The reason I bring this up is this past Sunday, they presented an essay by Robert A Heinlein. Heinlein is considered one of the Big Three science fiction authors (himself, Isaac Asimov, and Arthur C. Clarke, all of whom I cut my teeth on when first exposed to speculative fiction).

Heinlein was kind of a strange and persuasive old bird. The one thing I am slightly proud of  was that I managed to survive reading his prose and coming out the other end still able to make up my own mind about things. I remember reading his novel "Starship Troopers" ( the film, BTW, I consider a great satire) at the tender age of fourteen - when most children are most easily recruited to use guns without remorse upon practically anyone - and I unhesitatingly and unquestionably bought into his whole weird quasi-fascist shamelessly libertarian-political-screed contained within it. I read it again at the age of eighteen, and realized the political philosophy was completely right-wing batshit crazy whacko. And yet there were elements I could still buy into merely because of the fact that there was an underlying compassion and decency in the author that shown through. 

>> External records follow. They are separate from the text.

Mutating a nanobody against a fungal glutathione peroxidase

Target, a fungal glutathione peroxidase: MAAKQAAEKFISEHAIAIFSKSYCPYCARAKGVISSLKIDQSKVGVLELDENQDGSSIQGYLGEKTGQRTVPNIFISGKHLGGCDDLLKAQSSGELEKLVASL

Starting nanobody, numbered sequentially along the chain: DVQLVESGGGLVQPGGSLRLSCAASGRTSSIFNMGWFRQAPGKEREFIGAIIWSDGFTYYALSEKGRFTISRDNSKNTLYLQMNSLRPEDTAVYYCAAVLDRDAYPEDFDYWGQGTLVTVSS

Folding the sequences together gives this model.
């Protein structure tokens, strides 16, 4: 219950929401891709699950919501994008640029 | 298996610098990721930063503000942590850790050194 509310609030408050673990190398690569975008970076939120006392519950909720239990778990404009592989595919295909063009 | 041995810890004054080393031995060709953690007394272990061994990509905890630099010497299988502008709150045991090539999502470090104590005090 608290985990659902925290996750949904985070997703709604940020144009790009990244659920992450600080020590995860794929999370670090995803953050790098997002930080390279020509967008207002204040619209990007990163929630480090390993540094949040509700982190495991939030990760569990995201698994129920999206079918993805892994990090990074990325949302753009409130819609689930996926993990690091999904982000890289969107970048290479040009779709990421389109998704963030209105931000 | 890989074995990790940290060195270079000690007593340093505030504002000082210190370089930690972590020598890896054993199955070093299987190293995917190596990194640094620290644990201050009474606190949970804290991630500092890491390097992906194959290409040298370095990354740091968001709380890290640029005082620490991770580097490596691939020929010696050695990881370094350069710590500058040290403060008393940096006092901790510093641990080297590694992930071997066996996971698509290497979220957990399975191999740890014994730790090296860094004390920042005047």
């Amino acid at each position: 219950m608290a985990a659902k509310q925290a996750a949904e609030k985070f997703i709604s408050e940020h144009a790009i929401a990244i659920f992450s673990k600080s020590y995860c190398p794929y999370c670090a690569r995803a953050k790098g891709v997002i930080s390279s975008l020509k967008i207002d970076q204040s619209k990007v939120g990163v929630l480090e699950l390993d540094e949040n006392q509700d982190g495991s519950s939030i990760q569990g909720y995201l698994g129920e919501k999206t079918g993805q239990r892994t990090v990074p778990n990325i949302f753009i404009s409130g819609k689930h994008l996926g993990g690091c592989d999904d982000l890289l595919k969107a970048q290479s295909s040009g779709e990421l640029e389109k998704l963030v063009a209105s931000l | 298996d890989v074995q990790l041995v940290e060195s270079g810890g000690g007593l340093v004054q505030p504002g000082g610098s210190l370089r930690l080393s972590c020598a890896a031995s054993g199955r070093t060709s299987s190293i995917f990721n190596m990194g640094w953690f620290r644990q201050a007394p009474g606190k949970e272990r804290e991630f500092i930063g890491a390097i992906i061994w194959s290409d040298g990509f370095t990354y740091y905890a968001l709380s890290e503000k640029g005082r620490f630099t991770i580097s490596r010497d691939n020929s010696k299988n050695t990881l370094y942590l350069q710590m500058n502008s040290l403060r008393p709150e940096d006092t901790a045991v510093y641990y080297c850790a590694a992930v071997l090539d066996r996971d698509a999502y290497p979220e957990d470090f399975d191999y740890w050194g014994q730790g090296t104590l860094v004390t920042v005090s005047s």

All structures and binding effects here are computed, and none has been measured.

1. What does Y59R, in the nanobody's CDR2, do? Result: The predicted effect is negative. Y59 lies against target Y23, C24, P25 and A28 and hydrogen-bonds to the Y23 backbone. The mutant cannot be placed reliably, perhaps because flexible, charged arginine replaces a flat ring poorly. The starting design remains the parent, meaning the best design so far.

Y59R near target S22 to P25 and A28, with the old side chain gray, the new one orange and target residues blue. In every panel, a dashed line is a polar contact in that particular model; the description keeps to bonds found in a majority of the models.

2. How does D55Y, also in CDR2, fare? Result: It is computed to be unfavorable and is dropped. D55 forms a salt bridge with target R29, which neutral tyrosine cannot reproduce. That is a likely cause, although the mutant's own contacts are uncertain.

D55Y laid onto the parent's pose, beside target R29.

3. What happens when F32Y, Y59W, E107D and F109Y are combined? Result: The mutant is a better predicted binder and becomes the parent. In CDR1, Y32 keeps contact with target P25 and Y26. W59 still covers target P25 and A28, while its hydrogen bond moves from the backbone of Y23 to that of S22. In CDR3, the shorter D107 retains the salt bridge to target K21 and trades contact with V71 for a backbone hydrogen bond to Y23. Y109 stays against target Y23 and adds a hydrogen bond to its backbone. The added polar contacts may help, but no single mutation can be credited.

And my dealings in life, and my choice of books by then had given me the observation that Utopian Social Engineering by people with good intentions allows all sorts of terrible things to happen.

I often think that the early injection of Heinlein made me immune to Ayn Rand when I finally read - and dismissed - her. Heinlein's faith in humanity shed light on the frighteningly and poisonously psychotic personality that was Rand, and is, by extension, her fans: people who aren't particularly with it, aren't particularly smart, but consider themselves better than others, feel under-appreciated, and who will definitely, under the right circumstances, climb a clock tower with a loaded rifle. 

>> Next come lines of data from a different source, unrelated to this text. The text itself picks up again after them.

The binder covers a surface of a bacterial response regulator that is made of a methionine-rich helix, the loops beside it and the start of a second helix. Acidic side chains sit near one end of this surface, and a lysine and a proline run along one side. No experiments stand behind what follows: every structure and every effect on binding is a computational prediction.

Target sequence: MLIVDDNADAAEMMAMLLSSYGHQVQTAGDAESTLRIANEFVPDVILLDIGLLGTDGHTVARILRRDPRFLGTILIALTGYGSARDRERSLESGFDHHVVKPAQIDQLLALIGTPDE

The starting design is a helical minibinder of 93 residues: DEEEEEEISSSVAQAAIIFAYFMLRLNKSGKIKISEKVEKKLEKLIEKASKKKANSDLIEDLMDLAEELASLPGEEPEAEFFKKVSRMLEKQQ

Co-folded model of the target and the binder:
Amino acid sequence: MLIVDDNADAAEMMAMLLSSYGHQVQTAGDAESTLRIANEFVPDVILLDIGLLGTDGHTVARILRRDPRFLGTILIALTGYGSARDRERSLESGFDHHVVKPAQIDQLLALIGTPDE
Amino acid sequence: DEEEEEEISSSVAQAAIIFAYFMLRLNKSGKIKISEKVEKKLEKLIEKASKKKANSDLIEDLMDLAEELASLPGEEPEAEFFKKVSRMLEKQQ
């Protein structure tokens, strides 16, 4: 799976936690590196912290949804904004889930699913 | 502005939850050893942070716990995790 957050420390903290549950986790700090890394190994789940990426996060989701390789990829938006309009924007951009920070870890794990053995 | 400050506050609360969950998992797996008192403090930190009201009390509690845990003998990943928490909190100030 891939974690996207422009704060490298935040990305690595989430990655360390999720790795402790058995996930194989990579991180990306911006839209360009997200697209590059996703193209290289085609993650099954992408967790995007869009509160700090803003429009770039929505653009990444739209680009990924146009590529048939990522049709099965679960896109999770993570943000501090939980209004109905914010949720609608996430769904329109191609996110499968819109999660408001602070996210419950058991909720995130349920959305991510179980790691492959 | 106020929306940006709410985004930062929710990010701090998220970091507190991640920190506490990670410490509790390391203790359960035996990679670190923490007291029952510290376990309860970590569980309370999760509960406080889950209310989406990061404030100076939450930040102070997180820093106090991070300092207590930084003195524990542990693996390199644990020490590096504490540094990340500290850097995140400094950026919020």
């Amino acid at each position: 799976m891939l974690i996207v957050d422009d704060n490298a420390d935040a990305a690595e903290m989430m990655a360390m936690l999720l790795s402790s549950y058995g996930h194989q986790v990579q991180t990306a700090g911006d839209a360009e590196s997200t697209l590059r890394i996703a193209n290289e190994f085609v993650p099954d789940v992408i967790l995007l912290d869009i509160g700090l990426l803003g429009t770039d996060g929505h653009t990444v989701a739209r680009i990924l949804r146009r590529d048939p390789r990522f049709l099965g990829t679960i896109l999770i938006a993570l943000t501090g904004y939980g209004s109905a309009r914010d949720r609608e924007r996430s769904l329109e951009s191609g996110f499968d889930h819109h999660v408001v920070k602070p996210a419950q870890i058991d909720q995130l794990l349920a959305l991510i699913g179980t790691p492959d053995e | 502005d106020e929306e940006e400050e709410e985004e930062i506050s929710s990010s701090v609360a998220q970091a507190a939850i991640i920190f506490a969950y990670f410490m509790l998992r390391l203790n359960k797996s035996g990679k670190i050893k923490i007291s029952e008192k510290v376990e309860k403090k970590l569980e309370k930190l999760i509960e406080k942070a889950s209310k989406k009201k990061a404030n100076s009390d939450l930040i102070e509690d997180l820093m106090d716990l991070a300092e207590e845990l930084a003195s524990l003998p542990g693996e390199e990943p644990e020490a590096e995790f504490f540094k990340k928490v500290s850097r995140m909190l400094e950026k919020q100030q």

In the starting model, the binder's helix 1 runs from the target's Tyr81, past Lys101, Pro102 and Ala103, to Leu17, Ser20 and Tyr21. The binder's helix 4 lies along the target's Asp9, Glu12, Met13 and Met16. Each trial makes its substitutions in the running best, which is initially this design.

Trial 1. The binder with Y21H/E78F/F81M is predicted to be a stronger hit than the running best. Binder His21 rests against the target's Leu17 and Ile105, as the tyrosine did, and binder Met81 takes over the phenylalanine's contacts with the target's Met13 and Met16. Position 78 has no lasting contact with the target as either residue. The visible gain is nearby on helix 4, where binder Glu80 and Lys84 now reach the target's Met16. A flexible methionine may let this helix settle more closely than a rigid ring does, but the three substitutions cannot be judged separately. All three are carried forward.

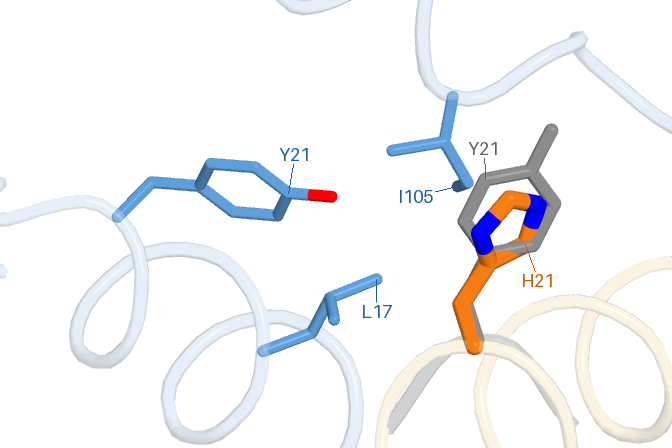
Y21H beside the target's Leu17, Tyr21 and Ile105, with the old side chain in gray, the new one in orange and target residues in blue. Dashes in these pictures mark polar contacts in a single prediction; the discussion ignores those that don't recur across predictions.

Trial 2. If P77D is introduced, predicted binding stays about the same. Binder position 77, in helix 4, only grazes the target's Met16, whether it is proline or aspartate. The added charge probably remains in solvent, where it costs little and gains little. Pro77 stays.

She really was a full-on psychopath with zero understanding of not only human behavior, but of the underlying tenets of the United States, and the basic premise of capitalism. I have a deep and abiding suspicion of anyone that has bought into her horseshit. 

As a result, to paraphrase, of all people, Martin Goerring, when I hear the word "Libertarian", I reach for my revolver. Talk about totalitarians masquerading as, well, in the original sense of the word, libertarians, that's the Libertarians. 

Give them a chance at governing this country, and I guarantee Death Camps in Wyoming and Presidents-For-Life before their term is up.

Anyways, Heinlein's essay dealt with what he saw as the essential decency of human beings, and can be read here

I'd like to provide a short excerpt to comment upon:

"I am proud to be a human being. I believe that we have come this far by the skin of our teeth, that we always make it just by the skin of our teeth --but that we will always make it....survive....endure. I believe that this hairless embryo with the aching, oversize brain case and the opposable thumb, this animal barely up from the apes, will endure --will endure longer than his home planet, will spread out to the other planets, to the stars, and beyond, carrying with him his honesty, his insatiable curiosity, his unlimited courage --and his noble essential decency".

I appreciate the sentiment I really do. I even, foolish optimist that I am, buy into the notion that we will make it to the stars someday, but I am slightly puzzled as to WHY I believe this. I recognize the arrogance, the conceit embedded in these remarks, and yet, I think he is right. People are basically decent, and it is only the circumstance that creates evil.

I also recognize that there is no guarantee that progress in human society is inevitably toward a more decent future, that our "angels of our better nature" will always prevail. We (meaning Americans) certainly don't have the track record, either as a nation or as a world.  And yet, I feel, big picture wise, that perhaps 5,000 or 10,000 years from now, when things are perhaps better for everyone, and we as a people, in some strange Bill and Ted society are "being excellent to each other", will look at the history of the American nation and will say "Well, at least they tried to live up to their principles. We give 'em a D in performance, a C for effort, but an A for the attempt".